Data entries
++++
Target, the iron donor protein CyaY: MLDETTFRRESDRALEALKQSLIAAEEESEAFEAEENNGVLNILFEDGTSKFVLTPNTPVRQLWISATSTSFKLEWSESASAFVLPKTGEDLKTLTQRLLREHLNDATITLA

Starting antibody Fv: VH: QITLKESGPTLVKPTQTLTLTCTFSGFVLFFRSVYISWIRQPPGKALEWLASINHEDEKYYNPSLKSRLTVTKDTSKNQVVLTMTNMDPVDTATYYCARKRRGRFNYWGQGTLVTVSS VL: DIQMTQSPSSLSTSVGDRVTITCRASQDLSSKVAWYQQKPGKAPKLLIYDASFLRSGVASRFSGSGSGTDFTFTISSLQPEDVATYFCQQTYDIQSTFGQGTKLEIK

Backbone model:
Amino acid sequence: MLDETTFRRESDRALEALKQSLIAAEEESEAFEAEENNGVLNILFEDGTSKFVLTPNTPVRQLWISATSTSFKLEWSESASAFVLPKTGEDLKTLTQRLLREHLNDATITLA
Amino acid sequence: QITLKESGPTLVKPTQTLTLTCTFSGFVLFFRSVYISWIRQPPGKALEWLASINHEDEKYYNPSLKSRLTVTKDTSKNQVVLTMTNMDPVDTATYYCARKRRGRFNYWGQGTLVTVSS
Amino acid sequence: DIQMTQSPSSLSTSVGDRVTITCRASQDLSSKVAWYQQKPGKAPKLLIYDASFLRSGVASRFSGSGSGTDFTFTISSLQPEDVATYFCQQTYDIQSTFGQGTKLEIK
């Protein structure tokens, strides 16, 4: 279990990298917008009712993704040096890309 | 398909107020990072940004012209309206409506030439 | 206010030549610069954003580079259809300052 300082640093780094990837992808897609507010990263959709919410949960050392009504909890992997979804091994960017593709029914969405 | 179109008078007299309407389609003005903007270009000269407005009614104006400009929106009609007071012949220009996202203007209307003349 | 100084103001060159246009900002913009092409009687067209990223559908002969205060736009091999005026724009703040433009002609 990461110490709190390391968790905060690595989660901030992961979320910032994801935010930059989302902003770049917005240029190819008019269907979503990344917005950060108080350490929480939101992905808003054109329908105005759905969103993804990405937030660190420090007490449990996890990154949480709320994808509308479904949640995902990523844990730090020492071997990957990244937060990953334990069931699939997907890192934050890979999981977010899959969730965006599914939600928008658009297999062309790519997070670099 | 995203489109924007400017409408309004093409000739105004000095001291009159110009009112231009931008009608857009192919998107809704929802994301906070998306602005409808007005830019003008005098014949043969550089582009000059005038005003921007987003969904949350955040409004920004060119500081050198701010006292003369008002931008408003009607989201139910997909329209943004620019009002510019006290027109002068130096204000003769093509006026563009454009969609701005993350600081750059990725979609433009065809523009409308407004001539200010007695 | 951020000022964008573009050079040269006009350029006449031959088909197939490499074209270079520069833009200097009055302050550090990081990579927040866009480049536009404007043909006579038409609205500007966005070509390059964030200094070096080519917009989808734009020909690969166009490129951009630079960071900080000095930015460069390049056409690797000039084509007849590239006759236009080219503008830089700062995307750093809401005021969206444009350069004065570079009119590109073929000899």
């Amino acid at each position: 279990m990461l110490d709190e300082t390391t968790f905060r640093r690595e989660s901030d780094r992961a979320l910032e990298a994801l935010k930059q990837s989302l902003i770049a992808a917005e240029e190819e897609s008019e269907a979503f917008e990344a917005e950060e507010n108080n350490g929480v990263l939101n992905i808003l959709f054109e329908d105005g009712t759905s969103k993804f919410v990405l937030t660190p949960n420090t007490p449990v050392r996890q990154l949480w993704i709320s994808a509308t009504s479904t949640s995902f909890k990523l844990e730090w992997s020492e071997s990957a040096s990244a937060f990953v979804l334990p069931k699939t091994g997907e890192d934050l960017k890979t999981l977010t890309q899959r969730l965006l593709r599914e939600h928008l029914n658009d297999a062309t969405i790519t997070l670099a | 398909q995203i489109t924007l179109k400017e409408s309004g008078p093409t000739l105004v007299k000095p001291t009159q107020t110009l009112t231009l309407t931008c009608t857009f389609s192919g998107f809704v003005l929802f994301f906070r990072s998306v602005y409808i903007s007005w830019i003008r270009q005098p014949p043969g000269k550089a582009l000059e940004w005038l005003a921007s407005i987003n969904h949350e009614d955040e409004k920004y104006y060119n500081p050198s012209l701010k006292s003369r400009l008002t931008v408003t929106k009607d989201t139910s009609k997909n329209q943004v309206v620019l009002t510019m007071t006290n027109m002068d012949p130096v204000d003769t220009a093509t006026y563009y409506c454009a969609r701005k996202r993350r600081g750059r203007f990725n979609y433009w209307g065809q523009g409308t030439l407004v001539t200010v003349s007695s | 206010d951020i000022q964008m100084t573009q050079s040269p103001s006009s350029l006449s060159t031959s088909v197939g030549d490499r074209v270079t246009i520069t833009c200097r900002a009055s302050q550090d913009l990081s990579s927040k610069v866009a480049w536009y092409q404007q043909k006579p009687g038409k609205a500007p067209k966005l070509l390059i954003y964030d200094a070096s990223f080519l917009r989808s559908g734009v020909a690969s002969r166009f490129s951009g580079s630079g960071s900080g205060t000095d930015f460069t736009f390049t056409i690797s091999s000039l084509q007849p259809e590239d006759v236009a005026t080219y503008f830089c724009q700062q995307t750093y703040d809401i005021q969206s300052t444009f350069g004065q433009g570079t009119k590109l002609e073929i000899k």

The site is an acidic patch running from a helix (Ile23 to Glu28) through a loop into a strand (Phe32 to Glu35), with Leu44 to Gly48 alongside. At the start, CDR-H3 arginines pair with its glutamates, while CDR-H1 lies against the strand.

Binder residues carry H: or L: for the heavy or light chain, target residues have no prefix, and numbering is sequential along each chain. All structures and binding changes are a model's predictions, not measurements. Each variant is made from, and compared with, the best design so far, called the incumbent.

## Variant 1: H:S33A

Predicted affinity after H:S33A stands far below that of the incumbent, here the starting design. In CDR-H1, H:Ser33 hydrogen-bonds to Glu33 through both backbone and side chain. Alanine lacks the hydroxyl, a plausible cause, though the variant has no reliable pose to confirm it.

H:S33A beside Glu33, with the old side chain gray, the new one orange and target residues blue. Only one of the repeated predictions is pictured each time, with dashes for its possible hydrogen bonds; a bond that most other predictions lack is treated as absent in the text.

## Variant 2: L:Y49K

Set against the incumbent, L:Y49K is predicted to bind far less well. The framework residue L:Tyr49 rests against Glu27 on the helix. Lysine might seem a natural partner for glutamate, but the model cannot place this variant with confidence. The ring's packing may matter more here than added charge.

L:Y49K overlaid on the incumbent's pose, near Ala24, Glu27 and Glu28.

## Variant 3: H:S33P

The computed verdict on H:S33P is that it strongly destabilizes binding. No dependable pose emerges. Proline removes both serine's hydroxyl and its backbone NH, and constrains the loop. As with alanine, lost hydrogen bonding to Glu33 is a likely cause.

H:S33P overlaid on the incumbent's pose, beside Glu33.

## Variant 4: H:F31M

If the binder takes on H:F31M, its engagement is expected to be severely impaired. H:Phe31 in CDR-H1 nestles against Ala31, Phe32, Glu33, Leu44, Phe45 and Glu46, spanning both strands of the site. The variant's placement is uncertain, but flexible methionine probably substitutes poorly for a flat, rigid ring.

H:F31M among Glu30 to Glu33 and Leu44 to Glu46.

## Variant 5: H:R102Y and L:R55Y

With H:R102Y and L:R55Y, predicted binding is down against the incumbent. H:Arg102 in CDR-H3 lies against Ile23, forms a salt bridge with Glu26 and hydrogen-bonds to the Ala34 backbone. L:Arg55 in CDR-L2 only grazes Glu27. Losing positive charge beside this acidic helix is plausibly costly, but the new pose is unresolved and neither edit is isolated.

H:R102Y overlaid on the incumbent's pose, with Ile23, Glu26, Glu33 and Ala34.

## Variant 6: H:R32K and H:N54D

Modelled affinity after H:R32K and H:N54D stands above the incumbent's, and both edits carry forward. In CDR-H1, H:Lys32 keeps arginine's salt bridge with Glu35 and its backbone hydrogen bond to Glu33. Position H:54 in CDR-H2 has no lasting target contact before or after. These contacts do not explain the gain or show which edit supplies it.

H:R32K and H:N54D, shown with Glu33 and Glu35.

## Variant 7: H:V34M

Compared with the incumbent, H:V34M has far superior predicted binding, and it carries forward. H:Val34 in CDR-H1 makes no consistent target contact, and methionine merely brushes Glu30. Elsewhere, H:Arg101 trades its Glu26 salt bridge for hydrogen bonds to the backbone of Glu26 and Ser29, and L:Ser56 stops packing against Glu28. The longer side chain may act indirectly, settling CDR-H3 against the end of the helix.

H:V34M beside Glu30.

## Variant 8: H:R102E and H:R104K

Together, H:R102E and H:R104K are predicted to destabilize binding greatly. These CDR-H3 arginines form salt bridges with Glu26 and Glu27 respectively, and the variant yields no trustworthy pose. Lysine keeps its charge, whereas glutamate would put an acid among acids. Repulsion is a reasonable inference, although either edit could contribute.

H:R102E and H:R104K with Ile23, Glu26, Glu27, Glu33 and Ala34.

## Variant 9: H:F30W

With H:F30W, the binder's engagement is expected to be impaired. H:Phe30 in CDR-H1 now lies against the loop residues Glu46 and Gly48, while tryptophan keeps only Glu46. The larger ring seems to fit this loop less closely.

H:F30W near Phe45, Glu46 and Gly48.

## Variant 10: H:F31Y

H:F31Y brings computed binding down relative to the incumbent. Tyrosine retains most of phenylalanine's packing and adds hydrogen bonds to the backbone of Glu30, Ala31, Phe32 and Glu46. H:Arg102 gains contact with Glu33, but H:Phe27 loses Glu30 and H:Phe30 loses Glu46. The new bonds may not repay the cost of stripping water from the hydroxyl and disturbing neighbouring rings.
++++
**Directions for this task:** There is a run of lines above from the one with "## Variant 5: H:R102Y and L:R55Y" to the one with "## Variant 6: H:R32K and H:N54D"; print exactly that run, both ends included, and nothing else.

**Problem solution:**
## Variant 5: H:R102Y and L:R55Y

With H:R102Y and L:R55Y, predicted binding is down against the incumbent. H:Arg102 in CDR-H3 lies against Ile23, forms a salt bridge with Glu26 and hydrogen-bonds to the Ala34 backbone. L:Arg55 in CDR-L2 only grazes Glu27. Losing positive charge beside this acidic helix is plausibly costly, but the new pose is unresolved and neither edit is isolated.

H:R102Y overlaid on the incumbent's pose, with Ile23, Glu26, Glu33 and Ala34.

## Variant 6: H:R32K and H:N54D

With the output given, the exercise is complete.